Step 1: Subtract their other monthly obligations ($200) from their combined GMI ($1900.00):

$1900.00 - $200 = $1700.00

Step 2: Multiply the result by 41%:

$1700.00 x 0.41 = $697.00

Therefore, Max and Seymour can qualify for a housing expense payment up to $697.00.

Moving on to the next part of the question, you want to determine the mortgage amount they can qualify for based on an estimated 60% for principal and interest. To calculate this, you need to know the monthly payment amount for the estimated 60% principal and interest component.

To calculate the monthly payment on a mortgage loan, you'll need to use the loan amount, interest rate, and loan term. The interest rate is given as 5 1/4% (or 5.25%).

Now, let's calculate the mortgage amount:

Step 1: Convert the interest rate to a decimal:

5 1/4% = 5.25% = 5.25/100 = 0.0525

Step 2: Determine the loan term, which is given as 30 years.

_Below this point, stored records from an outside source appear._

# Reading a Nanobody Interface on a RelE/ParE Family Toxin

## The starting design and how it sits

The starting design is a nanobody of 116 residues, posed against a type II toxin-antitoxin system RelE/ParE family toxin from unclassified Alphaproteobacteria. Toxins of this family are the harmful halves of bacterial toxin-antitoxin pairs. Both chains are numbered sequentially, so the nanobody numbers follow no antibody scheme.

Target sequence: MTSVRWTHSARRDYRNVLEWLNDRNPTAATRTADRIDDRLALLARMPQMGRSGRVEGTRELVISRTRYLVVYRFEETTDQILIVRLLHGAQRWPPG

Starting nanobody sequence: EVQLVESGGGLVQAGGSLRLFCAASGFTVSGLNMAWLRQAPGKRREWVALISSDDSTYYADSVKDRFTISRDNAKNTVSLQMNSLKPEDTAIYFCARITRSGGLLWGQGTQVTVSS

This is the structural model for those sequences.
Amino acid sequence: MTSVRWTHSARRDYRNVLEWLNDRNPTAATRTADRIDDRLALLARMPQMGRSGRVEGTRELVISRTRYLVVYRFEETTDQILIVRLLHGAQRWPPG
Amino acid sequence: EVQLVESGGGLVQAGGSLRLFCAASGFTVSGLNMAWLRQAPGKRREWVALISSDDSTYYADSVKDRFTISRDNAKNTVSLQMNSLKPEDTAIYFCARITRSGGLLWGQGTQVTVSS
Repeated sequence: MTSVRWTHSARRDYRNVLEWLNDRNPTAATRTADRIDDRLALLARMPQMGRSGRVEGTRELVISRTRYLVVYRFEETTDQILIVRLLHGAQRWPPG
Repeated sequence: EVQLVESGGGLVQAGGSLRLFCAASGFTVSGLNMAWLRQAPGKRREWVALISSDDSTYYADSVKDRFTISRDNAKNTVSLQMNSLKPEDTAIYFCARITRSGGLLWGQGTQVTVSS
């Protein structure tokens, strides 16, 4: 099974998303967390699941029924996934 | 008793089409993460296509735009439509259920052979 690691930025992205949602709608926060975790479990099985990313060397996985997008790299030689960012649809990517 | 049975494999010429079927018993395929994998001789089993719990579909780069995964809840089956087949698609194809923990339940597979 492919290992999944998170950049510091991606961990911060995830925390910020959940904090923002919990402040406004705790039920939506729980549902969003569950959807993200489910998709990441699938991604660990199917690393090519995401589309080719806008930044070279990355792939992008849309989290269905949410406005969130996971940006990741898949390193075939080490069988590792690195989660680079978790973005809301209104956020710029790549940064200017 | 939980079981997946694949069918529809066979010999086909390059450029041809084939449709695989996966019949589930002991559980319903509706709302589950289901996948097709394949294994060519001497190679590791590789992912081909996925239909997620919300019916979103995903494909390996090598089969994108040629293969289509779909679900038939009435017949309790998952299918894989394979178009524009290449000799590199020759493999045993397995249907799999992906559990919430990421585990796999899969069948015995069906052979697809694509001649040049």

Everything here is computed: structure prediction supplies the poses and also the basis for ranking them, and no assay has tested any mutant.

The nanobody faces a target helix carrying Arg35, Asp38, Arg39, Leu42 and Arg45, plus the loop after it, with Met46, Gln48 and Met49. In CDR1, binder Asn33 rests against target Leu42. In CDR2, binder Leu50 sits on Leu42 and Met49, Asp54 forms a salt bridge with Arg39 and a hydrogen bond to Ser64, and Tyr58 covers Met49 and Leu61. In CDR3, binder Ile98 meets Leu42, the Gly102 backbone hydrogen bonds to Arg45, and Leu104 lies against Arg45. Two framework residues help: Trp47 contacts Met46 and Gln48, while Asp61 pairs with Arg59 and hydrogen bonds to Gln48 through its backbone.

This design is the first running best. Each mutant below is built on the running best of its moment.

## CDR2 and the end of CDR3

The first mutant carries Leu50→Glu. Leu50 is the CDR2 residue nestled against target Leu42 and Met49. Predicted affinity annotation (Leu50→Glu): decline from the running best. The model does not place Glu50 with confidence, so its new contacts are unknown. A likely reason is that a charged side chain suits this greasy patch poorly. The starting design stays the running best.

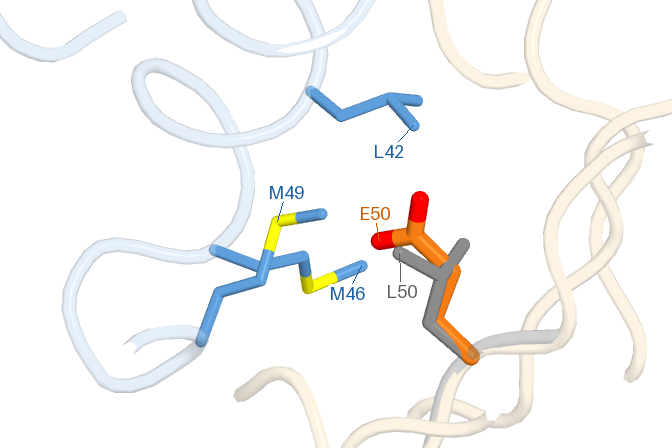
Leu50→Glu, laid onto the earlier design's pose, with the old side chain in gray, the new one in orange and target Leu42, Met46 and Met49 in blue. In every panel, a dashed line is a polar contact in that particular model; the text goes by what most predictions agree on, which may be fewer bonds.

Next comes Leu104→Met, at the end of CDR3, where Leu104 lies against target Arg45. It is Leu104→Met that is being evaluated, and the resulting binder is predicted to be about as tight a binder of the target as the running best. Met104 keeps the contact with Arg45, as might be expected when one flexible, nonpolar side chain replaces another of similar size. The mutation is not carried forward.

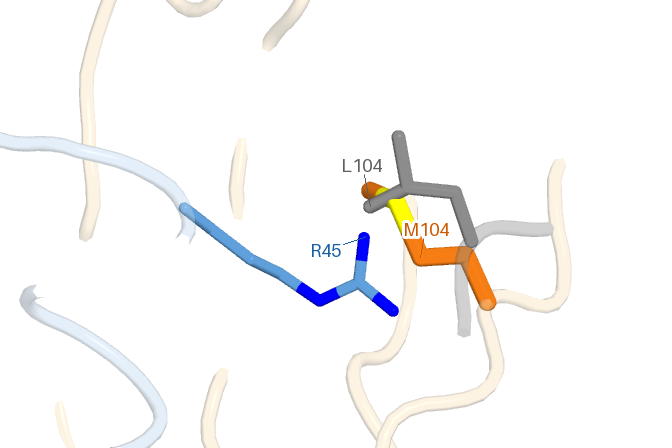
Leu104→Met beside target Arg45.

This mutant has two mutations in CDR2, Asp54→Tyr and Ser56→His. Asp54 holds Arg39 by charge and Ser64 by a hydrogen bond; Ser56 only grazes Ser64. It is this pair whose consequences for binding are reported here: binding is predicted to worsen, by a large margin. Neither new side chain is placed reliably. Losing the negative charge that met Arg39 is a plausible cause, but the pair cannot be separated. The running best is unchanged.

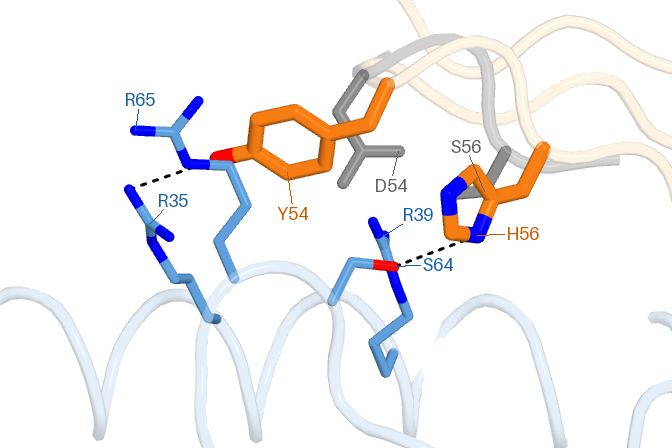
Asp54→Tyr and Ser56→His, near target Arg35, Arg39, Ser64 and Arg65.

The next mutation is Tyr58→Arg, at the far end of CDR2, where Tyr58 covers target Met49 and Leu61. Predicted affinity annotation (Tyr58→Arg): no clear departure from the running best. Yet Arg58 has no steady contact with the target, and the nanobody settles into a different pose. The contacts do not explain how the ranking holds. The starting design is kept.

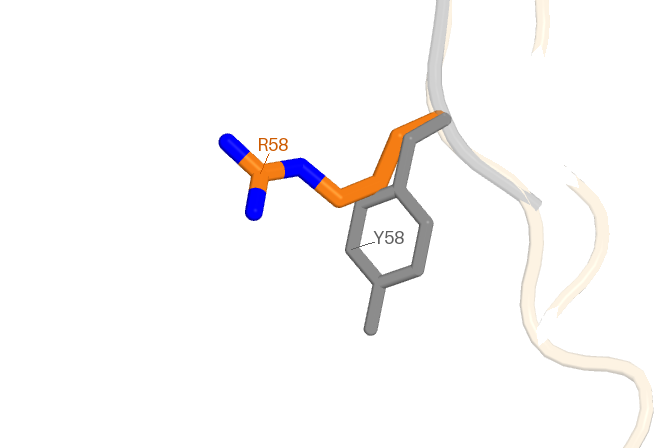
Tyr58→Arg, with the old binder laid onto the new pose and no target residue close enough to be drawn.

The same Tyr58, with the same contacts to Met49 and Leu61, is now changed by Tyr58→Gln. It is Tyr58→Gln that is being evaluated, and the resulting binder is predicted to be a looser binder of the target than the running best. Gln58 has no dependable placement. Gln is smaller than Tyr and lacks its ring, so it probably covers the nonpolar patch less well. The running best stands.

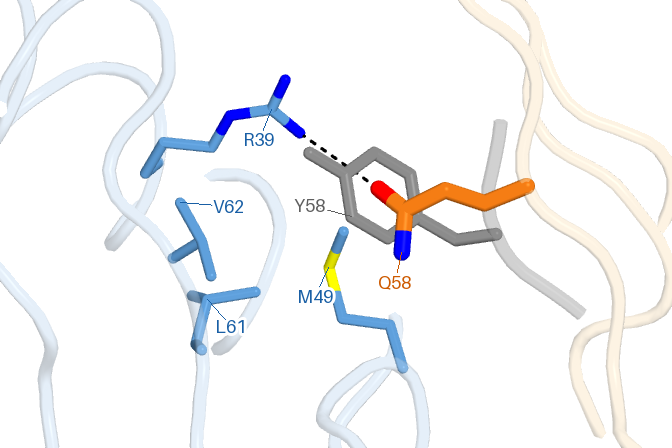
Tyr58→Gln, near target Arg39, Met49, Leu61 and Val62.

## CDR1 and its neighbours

Step 3: Use a mortgage calculator or a formula to calculate the monthly payment, considering the loan amount, interest rate, and loan term. Since we want to find the loan amount, we'll rearrange the formula.

Loan Amount = Monthly Payment / (Interest Rate * Term)

The monthly payment will be 60% of the qualifying housing expense payment ($697.00 * 0.60).

Step 4: Calculate the loan amount:

Loan Amount = ($697.00 * 0.60) / (0.0525 * 30)

Loan Amount = $418.20 / 0.1575

Loan Amount ≈ $2655.56

Therefore, Max and Seymour can qualify for a mortgage amount of approximately $2655.56, considering 60% of their housing expense payment for principal and interest.